Una diciannovenne americana viene stuprata a Catania da tre ragazzi. Il mainstream locale e nazionale si buttano a capofitto sulla notizia, riportando come la ragazza vittima dell’abuso sessuale abbia chiamato disperatamente il 112 – venendo bloccata dai suoi aggressori – e anche un suo amico – venendo bellamente ignorata.
Come ben sappiamo, il linguaggio giornalistico è spettacolarizzato e sensazionalistico in modo da vendere meglio il prodotto scritto, ottenere visualizzazioni sulle piattaforme virtuali e scatenare una serie di reazioni da parte dell’utenza.
Vendere, controllare e monitorare le sensazioni: il linguaggio giornalistico non è altro che una delle tante forme del linguaggio del dominio.
Nel caso della ragazza stuprata, le istituzioni, il giornalismo e la sua utenza presentano costei come vittima (un essere impotente, passiva, debole e da compatire) e l’atto subito (lo stupro) come un’eccezione in un luogo (Catania) considerato civile.
Le parole usate sono pregne di violenza (sessuale, sociale e culturale), atte a giustificare una protezione verso le donne (in realtà controllarle e dominarle) ed evitare il problema: il patriarcato.
Come rappresentazione del potere, il patriarcato eleva il potere maschile/dell’uomo come assoluto e considera la donna e altre individualità (omosessuali, lesbiche, transessuali, transgender, intersex, queer, migranti etc) degli esseri inferiori, buoni per procreare e lavori di cura (le donne), curare tempestivamente (omosessuali, lesbiche e (chirurgicamente) intersex) e/o da trattare come male assoluto (transessuali, transgender, queer e migranti).
Benché vi siano state delle aperture da parte del dominio formato “diritti civili” o “quota rosa” verso alcune di queste individualità, in realtà nulla è cambiato.
Il sistema di poteri al cui interno vi è il patriarcato si basa:
-sulle regole in cui l’individuo gli concede la propria libertà e sicurezza per un supponente “benessere”;
-sulle morali ed etiche utili a dividere e controllare gli individui;
-su un’economia dove tutto è merce o reificazione.
Ed ecco come vengono giustificate gerarchie, abusi e coercizioni.

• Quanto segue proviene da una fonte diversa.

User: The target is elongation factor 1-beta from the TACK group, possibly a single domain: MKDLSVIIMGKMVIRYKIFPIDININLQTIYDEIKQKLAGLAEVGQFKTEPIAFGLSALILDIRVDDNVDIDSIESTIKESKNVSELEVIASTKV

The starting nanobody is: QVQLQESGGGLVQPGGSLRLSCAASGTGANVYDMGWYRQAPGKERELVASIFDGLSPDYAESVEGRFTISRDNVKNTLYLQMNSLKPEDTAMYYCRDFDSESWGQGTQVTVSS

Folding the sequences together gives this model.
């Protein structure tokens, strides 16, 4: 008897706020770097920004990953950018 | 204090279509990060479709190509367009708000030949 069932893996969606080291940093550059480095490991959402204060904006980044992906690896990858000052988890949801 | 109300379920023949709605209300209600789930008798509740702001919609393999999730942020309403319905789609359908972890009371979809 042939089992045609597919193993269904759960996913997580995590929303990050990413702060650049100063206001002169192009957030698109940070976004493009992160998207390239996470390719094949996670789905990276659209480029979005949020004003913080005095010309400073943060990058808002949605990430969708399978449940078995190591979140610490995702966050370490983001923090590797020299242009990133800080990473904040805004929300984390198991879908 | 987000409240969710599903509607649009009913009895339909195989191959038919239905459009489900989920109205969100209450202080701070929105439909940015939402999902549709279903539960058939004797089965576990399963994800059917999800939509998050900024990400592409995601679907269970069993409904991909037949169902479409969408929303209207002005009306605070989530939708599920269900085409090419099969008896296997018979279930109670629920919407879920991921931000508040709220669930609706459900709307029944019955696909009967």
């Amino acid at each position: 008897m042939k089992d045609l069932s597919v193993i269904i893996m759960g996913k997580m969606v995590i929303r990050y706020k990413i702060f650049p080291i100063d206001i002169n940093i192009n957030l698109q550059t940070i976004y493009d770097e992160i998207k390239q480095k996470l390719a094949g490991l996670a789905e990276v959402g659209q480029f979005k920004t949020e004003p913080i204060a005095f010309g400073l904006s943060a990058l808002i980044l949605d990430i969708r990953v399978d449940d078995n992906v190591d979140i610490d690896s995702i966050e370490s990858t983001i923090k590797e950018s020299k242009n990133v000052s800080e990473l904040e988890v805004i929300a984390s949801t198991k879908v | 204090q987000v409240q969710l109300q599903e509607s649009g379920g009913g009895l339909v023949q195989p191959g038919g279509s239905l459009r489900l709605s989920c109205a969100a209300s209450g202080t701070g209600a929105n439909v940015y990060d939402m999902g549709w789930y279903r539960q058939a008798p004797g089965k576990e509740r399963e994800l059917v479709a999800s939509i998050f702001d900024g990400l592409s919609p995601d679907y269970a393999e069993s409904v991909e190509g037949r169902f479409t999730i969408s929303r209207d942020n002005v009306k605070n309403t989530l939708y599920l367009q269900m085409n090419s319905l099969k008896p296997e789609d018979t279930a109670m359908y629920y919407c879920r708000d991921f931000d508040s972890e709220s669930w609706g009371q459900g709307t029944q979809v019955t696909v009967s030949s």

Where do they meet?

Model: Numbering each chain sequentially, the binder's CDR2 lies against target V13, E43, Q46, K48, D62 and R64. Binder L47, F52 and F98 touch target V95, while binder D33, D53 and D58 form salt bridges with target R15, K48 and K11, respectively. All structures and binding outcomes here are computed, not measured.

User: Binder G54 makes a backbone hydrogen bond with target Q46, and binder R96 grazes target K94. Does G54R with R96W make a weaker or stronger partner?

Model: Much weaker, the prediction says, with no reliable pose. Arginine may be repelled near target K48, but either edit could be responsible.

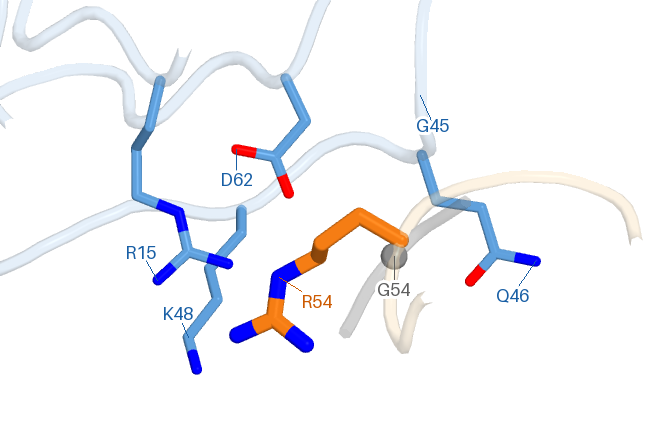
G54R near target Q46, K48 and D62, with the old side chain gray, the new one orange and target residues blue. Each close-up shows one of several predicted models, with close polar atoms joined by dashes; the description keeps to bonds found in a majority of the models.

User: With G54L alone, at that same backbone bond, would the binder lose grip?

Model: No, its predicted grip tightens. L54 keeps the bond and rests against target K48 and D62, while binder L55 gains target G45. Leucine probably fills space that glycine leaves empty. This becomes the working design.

Il sistema di poteri, perciò, non risolverà il problema ma, anzi, lo mantiene in vita e giustificherà sempre determinate azioni come “eccezioni” e presentando le sopravvissute come “vittime”.
Il caso della ragazza stuprata o, per esempio, della bidella che stalkera una docente a Milazzo, vengono messe dal linguaggio dominante sullo stesso piano, trovando il plauso dell’utenza (spesso maschile).
Perchè questo? Perchè si vuole mettere sullo stesso piano la violenza maschile e quella femminile, nascondendo (ed esaltando anche) la mascolinità tossica – un’attitudine patriarcale dove il genere mascolino è visto come violento, non emotivo, sessualmente aggressivo o “attivo” -, giustificando costrutti culturali quali le identità “maschile” e “femminile” e gli stereotipi di genere.
Per districarci dal patriarcato e da ogni forma di potere e autorità, dobbiamo:
-smontare i nostri privilegi che danneggiano altr*, ascoltando, relazionando e aiutando coloro che hanno maggiori probabilità di essere danneggiat* dal patriarcato e dal capitalismo (migranti, individualità transessuali e transgender, lavoratrici e lavoratori, sottoproletari*);
-demistificare qualsiasi tentativo di giustificare o mantenere il sistema di poteri;
-esplorare sistemi di responsabilizzazione tra individui, uscendo fuori dagli schemi manettari regalateci da anni di propaganda forcaiola e antimafiosa istituzionale.
Alla ragazza sopravvissuta allo stupro va la nostra piena e totale solidarietà.